The other option of adding it to CI makes it a lot more visible, but it also punishes unrelated PRs that just happen to be opened (or modified) after an upstream tutorial gets changed. That doesn't seem very fair to contributors.
While I appreciate the work you've done in trying to make this more visible, I'm inclined to use permalinks for now and see how it goes. If it turns out that we are having a lot of conflicts, we can revisit your script and try to find a better place to put it.
I'm not the one having to update all those permalinks when (back)porting pages.
So if you're happy/OK with it, so am I.
Edit:
The other option of adding it to CI makes it a lot more visible, but it also punishes unrelated PRs that just happen to be opened (or modified) after an upstream tutorial gets changed.
there are ways for Github CI phases to annotate changesets instead of failing if they detect something. That would not make CI fail, and would be easily dismissible by reviewers.
I've changed the PR to use permalinks everywhere, and converted a few pages to remote-literal-include just to see how it would look.
Something I've noticed is that the sources in (fi) ros2/examples sometimes already diverge from what is included in some of the tutorials right now. A good example is Tutorials/Intermediate/Writing-an-Action-Server-Client/Cpp.rst.
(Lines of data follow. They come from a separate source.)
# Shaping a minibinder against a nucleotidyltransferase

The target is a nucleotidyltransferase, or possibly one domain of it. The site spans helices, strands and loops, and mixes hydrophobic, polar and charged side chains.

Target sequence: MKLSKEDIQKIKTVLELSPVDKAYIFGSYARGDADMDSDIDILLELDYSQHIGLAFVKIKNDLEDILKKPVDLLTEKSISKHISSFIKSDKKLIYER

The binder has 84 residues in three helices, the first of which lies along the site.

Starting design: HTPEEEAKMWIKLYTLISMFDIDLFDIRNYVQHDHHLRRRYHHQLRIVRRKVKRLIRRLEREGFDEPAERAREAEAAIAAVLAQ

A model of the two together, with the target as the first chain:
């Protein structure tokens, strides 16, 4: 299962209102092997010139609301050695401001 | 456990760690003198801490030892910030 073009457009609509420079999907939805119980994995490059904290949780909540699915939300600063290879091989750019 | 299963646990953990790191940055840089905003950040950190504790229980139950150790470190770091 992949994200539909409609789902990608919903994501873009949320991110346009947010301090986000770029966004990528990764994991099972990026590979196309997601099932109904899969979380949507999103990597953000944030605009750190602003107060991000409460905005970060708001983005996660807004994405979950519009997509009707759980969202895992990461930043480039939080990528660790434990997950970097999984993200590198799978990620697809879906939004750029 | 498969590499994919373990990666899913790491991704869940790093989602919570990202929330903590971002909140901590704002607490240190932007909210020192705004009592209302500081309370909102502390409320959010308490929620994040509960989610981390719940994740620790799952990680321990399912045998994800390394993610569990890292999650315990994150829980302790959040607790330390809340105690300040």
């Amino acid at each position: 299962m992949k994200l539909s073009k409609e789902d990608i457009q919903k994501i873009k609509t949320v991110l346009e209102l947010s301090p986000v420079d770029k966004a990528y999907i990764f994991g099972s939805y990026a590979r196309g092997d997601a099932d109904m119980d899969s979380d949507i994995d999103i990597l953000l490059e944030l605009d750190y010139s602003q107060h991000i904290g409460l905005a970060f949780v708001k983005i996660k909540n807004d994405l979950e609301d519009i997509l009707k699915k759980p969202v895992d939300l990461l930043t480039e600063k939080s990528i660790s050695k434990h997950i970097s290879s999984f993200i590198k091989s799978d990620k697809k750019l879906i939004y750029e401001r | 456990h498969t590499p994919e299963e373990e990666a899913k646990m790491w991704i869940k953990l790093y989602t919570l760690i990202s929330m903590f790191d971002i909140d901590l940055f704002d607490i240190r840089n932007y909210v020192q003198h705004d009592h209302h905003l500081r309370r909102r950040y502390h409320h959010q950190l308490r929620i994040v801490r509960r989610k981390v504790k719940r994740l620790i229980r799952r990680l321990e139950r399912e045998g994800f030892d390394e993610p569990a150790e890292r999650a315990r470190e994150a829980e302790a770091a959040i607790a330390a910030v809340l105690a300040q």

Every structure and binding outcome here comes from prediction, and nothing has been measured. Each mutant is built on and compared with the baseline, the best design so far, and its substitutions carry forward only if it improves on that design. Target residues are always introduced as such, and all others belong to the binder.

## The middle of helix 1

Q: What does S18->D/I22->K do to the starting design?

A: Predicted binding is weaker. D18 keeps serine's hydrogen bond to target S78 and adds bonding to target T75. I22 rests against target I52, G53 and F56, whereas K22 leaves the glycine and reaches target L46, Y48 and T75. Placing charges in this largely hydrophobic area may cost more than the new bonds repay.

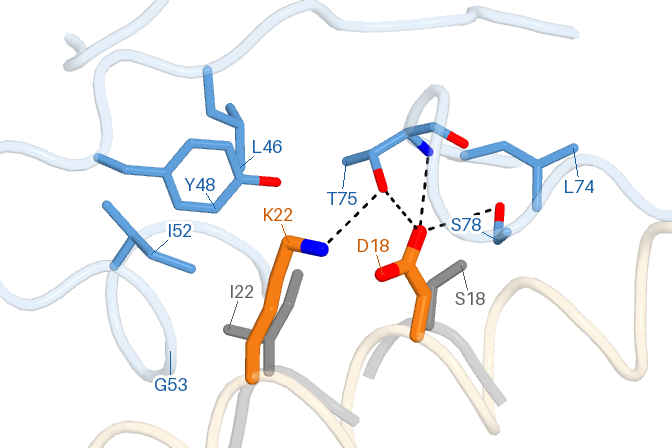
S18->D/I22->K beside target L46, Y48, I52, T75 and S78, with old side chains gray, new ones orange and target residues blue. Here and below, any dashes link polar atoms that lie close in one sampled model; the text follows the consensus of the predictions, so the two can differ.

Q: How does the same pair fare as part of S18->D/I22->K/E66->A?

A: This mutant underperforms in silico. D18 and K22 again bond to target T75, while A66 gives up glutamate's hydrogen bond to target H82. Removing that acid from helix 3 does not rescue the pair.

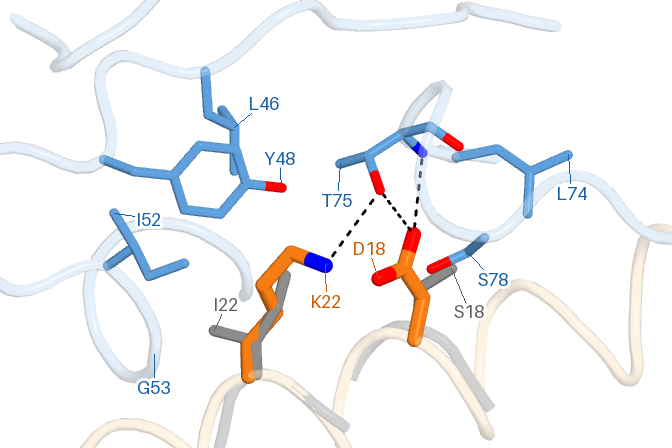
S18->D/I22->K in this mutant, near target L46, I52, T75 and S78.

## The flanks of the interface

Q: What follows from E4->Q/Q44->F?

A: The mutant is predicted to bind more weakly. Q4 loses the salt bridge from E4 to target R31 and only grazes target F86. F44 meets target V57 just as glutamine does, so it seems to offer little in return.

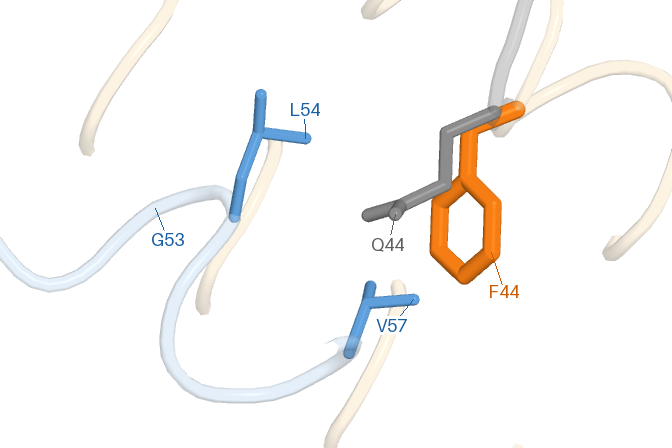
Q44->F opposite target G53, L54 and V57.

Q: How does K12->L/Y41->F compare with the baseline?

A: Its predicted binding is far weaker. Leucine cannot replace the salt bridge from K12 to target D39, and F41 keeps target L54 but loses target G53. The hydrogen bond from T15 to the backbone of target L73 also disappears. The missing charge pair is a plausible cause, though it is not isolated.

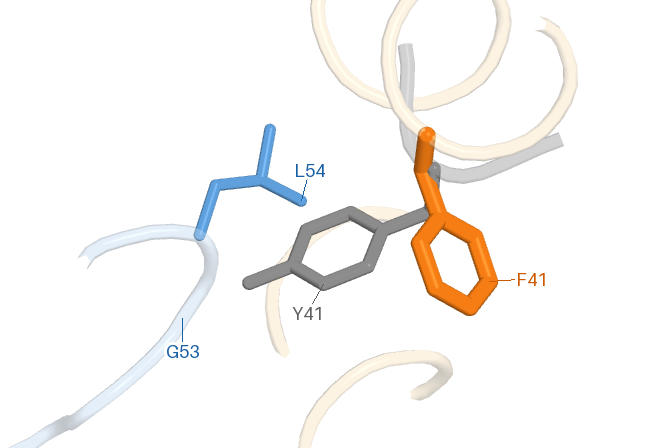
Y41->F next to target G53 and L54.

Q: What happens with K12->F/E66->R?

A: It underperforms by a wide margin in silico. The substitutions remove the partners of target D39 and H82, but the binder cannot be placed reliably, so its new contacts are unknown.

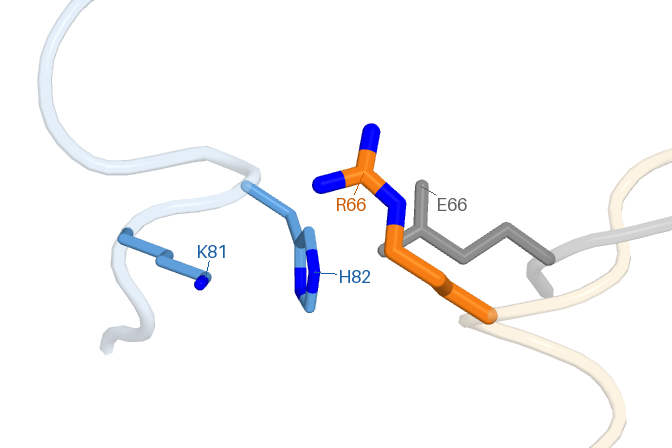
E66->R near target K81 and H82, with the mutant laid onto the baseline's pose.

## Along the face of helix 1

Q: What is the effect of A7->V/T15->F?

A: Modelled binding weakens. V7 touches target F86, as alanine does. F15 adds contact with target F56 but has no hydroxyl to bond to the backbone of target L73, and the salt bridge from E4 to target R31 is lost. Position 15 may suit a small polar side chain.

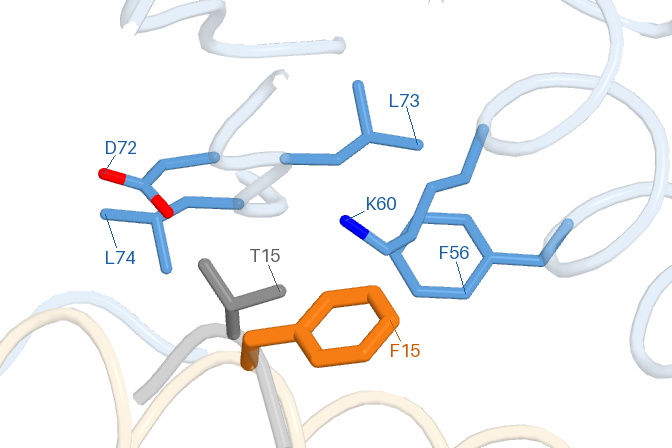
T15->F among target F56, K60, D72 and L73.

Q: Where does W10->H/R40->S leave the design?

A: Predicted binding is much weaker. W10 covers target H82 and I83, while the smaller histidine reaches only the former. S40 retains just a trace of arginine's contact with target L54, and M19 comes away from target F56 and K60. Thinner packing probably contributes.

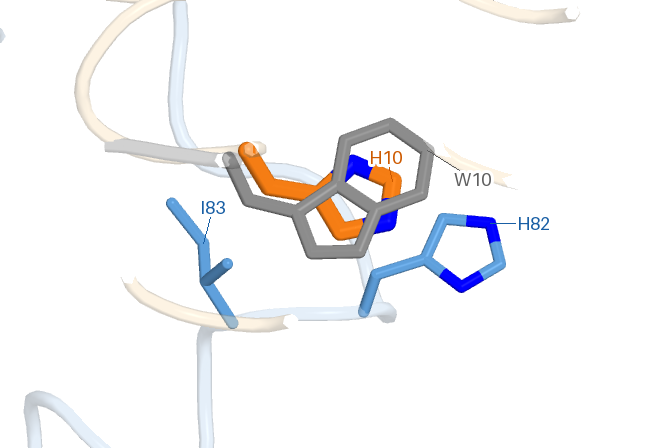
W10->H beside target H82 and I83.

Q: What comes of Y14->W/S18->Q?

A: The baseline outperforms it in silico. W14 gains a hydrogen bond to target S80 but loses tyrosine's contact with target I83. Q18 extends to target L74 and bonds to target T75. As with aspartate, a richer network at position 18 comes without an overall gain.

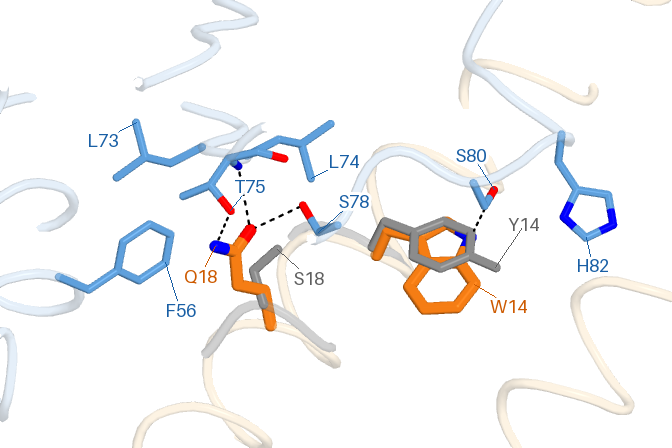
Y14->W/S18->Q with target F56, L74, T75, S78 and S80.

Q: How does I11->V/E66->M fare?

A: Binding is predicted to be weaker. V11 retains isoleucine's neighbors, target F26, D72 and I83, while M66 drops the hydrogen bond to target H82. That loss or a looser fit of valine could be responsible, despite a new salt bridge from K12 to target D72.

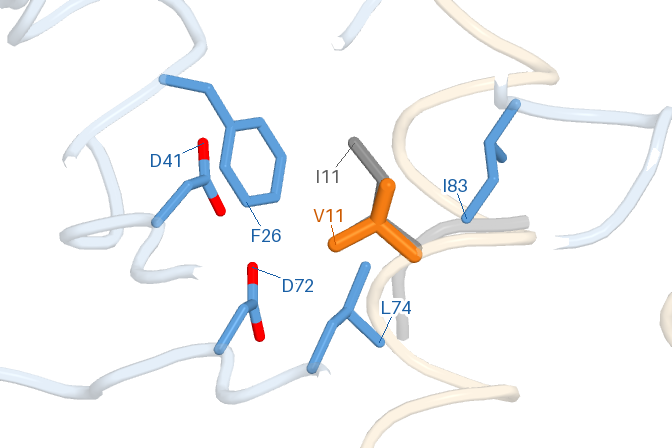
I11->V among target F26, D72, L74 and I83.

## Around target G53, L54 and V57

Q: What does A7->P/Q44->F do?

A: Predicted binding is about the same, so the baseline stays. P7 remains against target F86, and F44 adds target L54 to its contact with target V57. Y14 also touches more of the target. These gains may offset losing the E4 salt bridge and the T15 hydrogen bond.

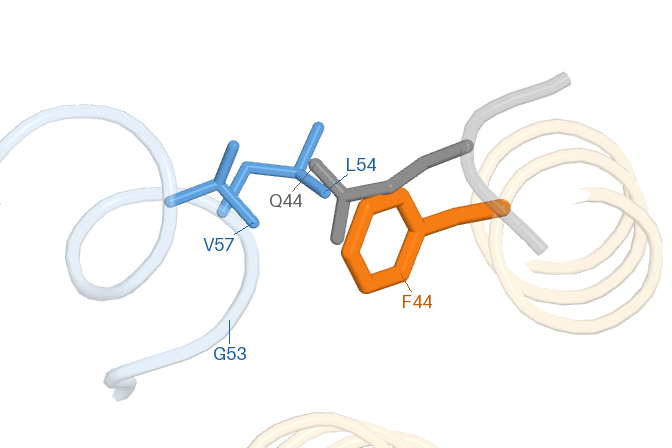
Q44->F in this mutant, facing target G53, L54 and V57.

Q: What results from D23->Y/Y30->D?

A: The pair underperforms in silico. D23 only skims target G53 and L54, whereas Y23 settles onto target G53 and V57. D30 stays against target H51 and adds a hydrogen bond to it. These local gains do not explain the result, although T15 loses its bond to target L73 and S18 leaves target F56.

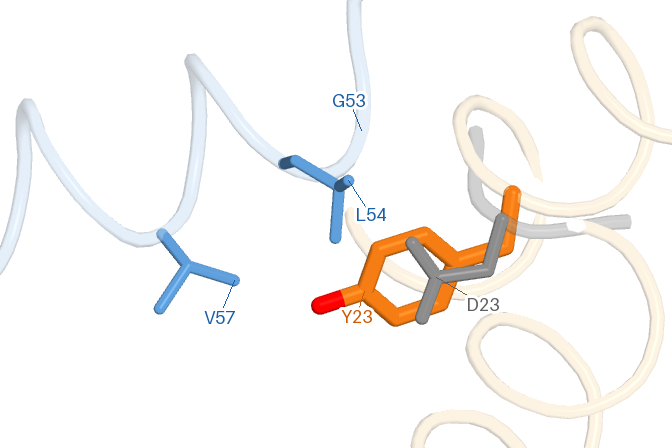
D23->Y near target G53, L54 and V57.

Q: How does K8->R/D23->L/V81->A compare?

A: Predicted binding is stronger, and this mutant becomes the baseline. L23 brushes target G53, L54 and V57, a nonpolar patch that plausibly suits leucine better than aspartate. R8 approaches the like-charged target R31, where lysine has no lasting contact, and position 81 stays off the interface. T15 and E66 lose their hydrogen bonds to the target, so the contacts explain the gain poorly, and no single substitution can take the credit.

The text states something like "an action server requires 6 things" and shows a bit of code (the ctor). However, the sources (rolling branch, here) have 4 more arguments which are not discussed (could also be I'm looking at the wrong file).
This would be something permalinks could help with, as changes upstream don't get reflected here.
Unrelated: there are quite some places where it appears references to existing files in some package(s) are made, but I can't find them, or I'm not looking in the right places.
I'm going to close this, as it doesn't appear this is going to get merged.
Other contributors feel free to pick this up.